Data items
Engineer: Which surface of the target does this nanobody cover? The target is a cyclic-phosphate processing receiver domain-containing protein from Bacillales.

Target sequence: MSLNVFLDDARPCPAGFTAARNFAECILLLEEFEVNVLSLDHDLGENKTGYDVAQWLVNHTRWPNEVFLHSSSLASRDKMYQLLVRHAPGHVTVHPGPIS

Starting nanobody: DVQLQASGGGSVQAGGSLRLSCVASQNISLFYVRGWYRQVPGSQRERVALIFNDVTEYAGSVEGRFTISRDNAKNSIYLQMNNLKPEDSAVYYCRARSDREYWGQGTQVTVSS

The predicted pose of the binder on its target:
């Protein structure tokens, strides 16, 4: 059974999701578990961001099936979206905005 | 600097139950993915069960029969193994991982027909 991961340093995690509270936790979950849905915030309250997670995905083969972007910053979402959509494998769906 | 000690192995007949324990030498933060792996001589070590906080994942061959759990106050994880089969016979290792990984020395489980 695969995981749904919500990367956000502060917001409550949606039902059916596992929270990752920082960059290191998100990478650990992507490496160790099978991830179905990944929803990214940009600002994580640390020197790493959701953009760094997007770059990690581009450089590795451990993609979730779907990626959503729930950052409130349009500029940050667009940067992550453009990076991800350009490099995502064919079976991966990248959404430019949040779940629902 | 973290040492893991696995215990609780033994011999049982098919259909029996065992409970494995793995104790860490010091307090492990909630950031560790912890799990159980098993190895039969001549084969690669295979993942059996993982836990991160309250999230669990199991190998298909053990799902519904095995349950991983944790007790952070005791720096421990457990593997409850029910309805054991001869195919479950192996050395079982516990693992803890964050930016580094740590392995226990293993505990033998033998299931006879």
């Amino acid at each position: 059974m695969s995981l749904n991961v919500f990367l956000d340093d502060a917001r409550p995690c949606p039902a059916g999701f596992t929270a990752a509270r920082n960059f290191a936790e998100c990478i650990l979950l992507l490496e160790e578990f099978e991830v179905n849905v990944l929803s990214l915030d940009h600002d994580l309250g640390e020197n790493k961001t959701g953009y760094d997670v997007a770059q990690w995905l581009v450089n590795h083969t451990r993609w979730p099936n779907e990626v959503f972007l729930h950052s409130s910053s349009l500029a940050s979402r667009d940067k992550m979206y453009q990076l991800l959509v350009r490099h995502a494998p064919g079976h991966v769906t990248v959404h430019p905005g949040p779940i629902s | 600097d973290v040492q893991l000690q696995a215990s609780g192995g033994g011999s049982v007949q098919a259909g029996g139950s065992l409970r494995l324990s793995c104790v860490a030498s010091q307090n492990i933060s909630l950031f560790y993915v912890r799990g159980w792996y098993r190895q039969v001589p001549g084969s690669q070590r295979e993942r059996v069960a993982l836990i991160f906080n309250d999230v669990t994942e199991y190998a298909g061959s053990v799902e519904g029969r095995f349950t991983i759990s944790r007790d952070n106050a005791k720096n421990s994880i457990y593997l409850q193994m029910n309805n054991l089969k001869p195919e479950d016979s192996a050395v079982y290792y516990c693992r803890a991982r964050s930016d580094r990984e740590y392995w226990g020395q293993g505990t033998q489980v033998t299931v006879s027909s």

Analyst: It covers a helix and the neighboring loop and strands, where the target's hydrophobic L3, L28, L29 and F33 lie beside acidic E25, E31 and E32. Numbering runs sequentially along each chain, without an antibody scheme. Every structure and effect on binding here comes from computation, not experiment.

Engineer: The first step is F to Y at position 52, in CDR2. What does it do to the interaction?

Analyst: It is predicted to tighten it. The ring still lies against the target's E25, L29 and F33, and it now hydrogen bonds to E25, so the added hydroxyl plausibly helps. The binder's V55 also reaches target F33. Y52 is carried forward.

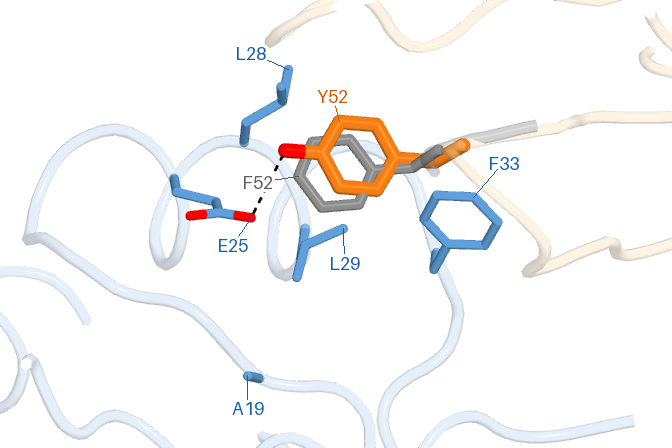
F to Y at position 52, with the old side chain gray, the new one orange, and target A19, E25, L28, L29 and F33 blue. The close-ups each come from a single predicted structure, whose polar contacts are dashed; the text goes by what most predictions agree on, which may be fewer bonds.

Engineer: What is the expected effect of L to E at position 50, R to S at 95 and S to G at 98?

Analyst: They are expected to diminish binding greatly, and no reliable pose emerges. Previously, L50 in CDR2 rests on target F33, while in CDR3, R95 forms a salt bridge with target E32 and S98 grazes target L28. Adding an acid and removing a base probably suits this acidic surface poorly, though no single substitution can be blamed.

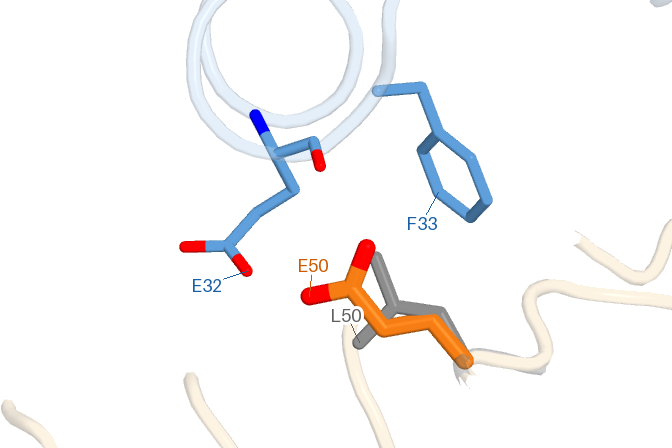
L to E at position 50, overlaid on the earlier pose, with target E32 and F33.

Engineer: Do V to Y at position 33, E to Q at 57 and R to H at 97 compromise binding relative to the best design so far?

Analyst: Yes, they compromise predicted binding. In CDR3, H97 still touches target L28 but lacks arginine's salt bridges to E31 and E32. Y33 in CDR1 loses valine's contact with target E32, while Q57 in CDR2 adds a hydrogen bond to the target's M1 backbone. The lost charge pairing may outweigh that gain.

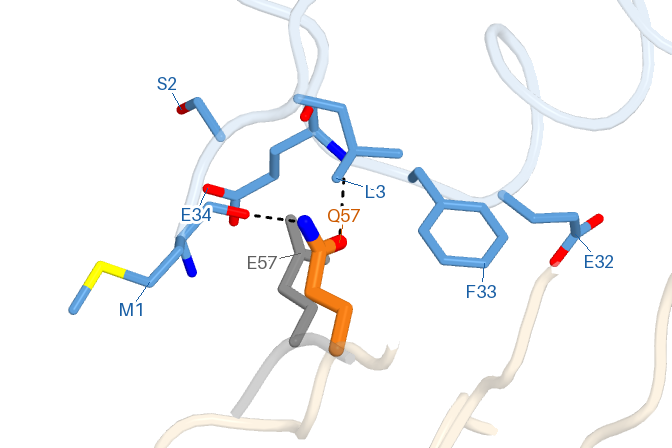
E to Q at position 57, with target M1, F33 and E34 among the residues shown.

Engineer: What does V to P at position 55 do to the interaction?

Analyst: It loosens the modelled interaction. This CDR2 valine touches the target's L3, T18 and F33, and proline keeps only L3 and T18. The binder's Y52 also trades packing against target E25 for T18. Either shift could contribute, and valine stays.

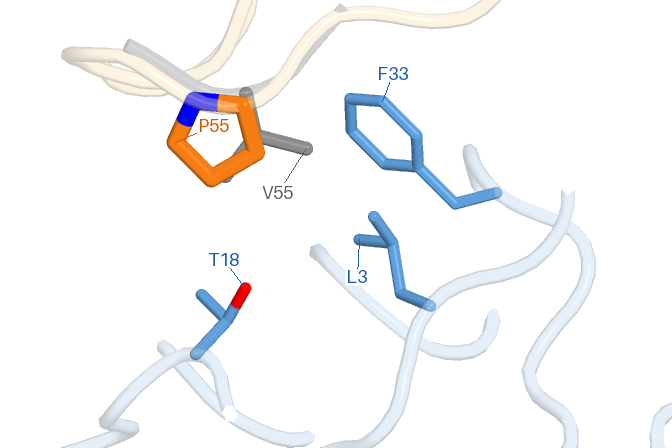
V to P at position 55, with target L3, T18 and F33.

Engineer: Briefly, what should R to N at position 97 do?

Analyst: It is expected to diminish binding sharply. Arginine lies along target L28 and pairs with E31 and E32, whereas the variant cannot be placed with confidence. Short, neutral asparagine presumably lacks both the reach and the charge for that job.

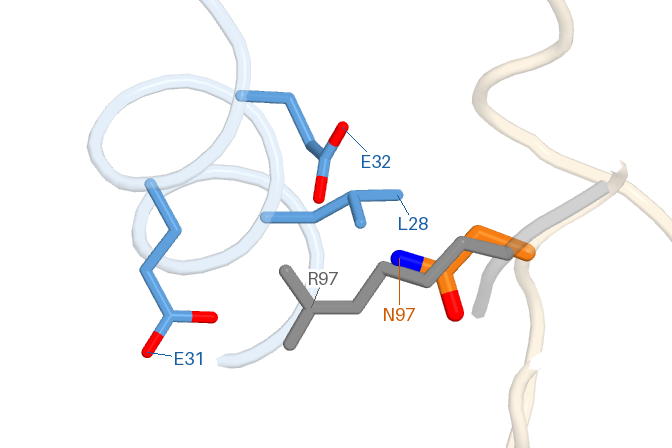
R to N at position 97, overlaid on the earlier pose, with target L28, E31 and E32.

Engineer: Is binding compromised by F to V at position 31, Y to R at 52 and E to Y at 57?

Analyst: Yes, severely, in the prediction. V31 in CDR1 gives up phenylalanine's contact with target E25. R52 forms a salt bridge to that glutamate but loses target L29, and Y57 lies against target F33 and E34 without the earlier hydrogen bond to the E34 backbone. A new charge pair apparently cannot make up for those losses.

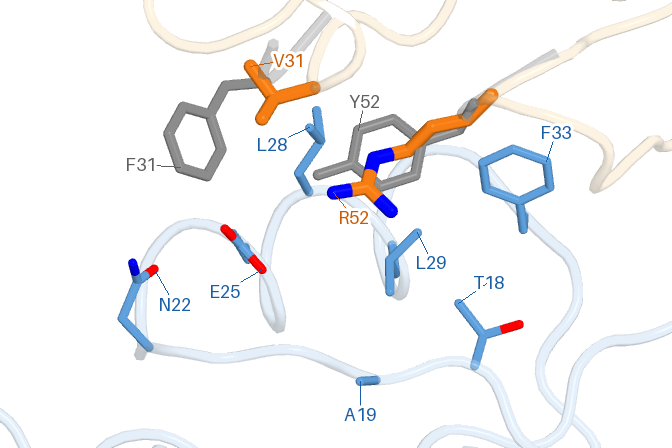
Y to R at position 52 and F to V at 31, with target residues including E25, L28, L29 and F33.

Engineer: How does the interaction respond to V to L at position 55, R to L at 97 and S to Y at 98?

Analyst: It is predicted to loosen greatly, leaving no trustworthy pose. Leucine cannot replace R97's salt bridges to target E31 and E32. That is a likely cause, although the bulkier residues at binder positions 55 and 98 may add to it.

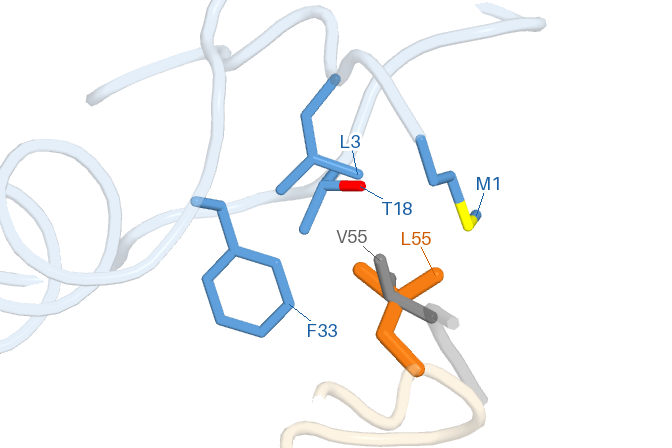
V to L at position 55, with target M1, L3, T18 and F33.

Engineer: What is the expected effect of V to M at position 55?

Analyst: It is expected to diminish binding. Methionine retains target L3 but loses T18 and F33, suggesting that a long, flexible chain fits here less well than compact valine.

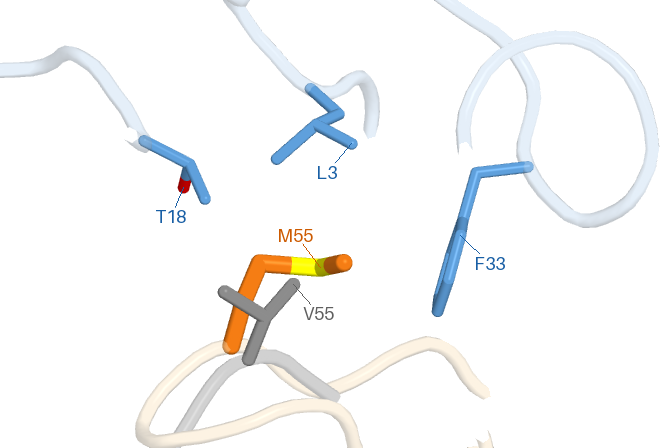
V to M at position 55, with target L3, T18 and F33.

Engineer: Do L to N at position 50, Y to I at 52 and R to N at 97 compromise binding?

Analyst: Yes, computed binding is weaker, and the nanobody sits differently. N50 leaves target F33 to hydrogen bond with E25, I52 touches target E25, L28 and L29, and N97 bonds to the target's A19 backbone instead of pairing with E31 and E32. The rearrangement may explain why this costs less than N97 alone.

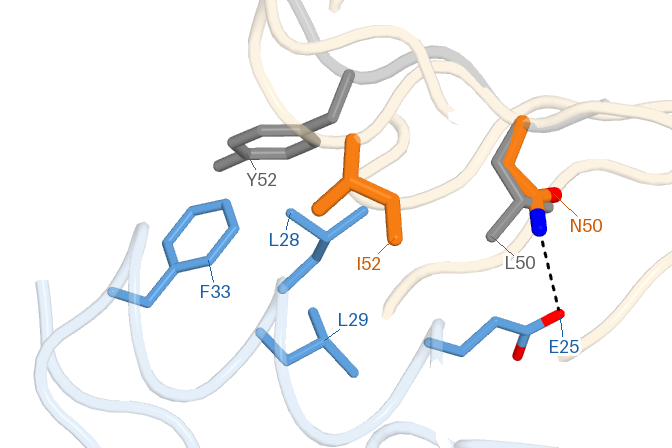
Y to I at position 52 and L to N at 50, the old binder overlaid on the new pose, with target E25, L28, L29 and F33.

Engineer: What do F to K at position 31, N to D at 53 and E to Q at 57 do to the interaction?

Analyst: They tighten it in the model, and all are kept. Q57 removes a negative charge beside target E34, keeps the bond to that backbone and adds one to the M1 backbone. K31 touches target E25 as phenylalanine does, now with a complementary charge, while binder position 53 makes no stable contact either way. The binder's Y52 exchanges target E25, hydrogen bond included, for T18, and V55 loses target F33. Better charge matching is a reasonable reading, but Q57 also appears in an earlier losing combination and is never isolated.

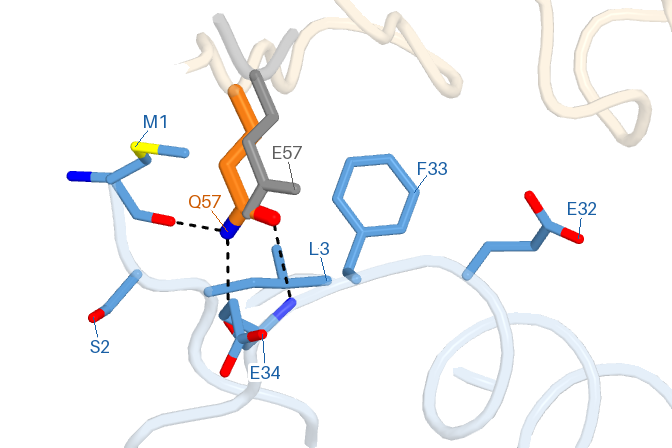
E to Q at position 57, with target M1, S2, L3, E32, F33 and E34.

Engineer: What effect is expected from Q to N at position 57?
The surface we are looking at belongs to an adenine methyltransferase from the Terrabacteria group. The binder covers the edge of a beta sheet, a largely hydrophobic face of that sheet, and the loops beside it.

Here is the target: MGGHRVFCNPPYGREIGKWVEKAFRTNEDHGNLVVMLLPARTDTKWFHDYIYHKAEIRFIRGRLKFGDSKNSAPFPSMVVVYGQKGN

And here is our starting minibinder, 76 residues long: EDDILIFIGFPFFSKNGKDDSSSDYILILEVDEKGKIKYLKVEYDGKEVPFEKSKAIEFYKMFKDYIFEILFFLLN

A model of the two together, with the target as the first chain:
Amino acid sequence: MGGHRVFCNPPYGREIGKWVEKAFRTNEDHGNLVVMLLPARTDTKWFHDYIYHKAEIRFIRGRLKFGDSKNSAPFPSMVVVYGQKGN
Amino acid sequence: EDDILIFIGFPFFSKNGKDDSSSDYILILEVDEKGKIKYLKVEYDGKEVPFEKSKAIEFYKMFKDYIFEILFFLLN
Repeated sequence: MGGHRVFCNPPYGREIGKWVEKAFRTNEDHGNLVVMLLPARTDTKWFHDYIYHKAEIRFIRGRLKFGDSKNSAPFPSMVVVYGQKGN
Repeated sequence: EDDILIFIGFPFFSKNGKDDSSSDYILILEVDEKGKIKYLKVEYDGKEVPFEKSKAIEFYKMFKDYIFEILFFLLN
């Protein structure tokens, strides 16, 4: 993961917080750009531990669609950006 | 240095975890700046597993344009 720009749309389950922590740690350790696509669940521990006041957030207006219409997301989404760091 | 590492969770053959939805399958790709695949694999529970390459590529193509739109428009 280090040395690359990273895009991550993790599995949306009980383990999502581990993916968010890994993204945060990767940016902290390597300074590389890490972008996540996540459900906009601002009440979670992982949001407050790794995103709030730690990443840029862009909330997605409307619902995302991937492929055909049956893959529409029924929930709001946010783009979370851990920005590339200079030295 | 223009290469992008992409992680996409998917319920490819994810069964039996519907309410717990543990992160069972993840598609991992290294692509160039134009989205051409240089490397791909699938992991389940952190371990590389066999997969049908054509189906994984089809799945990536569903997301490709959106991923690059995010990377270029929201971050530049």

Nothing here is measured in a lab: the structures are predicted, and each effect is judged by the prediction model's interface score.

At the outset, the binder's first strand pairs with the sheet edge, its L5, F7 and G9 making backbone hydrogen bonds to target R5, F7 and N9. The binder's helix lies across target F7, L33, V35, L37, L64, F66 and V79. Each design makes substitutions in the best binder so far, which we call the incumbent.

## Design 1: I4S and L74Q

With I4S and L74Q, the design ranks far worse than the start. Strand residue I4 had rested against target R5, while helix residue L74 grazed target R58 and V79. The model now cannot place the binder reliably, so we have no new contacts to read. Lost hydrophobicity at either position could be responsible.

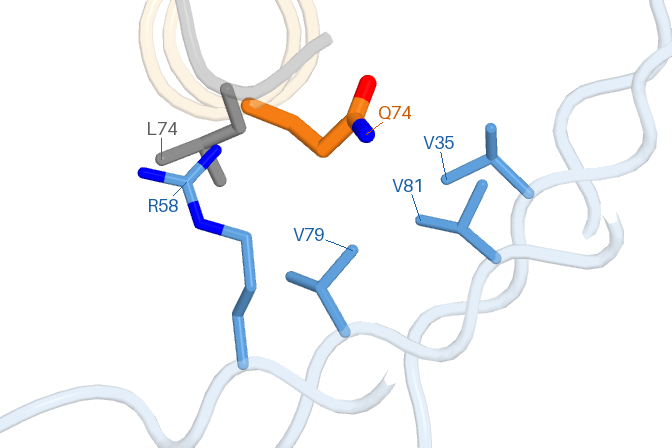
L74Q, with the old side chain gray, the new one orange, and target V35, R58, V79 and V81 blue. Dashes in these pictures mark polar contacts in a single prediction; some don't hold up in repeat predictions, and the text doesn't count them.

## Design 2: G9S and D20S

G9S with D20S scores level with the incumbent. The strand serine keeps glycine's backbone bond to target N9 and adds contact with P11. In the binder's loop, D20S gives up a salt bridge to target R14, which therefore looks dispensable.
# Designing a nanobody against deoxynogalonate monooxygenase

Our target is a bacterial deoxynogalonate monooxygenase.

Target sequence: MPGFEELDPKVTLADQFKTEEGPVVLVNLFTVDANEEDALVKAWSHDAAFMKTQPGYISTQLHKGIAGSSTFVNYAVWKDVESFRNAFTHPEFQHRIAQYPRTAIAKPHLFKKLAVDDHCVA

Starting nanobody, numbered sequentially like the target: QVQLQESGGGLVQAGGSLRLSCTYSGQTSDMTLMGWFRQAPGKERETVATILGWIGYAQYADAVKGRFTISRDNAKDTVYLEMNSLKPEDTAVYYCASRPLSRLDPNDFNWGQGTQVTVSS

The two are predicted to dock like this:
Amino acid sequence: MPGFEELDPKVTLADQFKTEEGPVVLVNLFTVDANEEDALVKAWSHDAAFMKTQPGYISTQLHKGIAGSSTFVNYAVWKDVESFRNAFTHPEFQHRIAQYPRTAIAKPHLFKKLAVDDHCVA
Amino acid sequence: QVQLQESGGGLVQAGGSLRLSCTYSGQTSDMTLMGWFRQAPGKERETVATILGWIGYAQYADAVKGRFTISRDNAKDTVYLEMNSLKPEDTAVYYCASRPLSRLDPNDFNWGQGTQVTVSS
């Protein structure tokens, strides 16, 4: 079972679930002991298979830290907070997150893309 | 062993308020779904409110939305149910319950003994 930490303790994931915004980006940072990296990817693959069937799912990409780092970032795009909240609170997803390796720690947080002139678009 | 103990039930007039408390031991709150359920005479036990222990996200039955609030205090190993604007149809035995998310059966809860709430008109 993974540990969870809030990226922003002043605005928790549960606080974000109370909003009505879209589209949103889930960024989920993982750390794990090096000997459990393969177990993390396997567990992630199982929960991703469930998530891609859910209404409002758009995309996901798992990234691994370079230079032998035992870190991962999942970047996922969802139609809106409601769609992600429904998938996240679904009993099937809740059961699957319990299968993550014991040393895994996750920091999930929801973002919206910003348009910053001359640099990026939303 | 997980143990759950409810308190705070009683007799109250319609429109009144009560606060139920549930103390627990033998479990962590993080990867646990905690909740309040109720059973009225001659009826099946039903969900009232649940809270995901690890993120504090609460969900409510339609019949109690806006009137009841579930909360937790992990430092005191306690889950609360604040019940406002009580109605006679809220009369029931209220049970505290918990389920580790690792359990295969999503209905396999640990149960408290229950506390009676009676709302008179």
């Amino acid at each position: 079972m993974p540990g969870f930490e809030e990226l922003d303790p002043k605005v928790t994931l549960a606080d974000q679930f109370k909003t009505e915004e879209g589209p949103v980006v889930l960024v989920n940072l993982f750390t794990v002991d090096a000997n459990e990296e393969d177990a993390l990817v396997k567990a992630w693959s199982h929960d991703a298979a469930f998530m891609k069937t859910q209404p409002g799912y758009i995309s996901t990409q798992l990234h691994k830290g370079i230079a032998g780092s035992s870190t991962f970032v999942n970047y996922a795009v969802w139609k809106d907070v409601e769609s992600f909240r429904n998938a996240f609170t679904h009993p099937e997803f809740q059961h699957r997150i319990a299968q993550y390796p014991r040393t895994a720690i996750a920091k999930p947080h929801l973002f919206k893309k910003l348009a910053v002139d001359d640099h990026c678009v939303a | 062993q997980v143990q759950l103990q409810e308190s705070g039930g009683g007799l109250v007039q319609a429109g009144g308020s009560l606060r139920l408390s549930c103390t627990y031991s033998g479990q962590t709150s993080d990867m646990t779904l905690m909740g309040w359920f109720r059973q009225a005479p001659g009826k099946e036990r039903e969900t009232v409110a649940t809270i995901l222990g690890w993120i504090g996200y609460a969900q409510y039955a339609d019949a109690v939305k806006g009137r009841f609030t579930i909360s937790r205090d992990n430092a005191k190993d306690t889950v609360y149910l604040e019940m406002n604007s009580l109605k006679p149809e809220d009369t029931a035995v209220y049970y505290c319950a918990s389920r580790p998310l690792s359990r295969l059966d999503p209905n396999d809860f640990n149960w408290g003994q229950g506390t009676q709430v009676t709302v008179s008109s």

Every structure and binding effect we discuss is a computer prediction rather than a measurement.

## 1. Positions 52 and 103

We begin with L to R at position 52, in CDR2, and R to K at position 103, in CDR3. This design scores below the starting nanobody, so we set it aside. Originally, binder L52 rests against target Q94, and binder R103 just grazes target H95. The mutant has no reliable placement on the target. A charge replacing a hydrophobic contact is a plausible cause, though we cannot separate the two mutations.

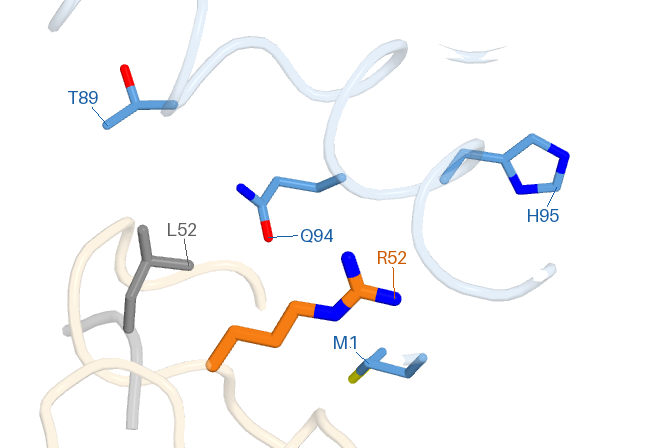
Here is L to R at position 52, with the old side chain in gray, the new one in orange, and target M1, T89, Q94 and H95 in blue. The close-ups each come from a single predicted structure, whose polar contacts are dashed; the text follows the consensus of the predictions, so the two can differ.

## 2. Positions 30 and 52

What is required ▸
Filter the records for the word "covers" and show every line that has it.

Response to the exercise ▸
Analyst: It covers a helix and the neighboring loop and strands, where the target's hydrophobic L3, L28, L29 and F33 lie beside acidic E25, E31 and E32. Numbering runs sequentially along each chain, without an antibody scheme. Every structure and effect on binding here comes from computation, not experiment.
The surface we are looking at belongs to an adenine methyltransferase from the Terrabacteria group. The binder covers the edge of a beta sheet, a largely hydrophobic face of that sheet, and the loops beside it.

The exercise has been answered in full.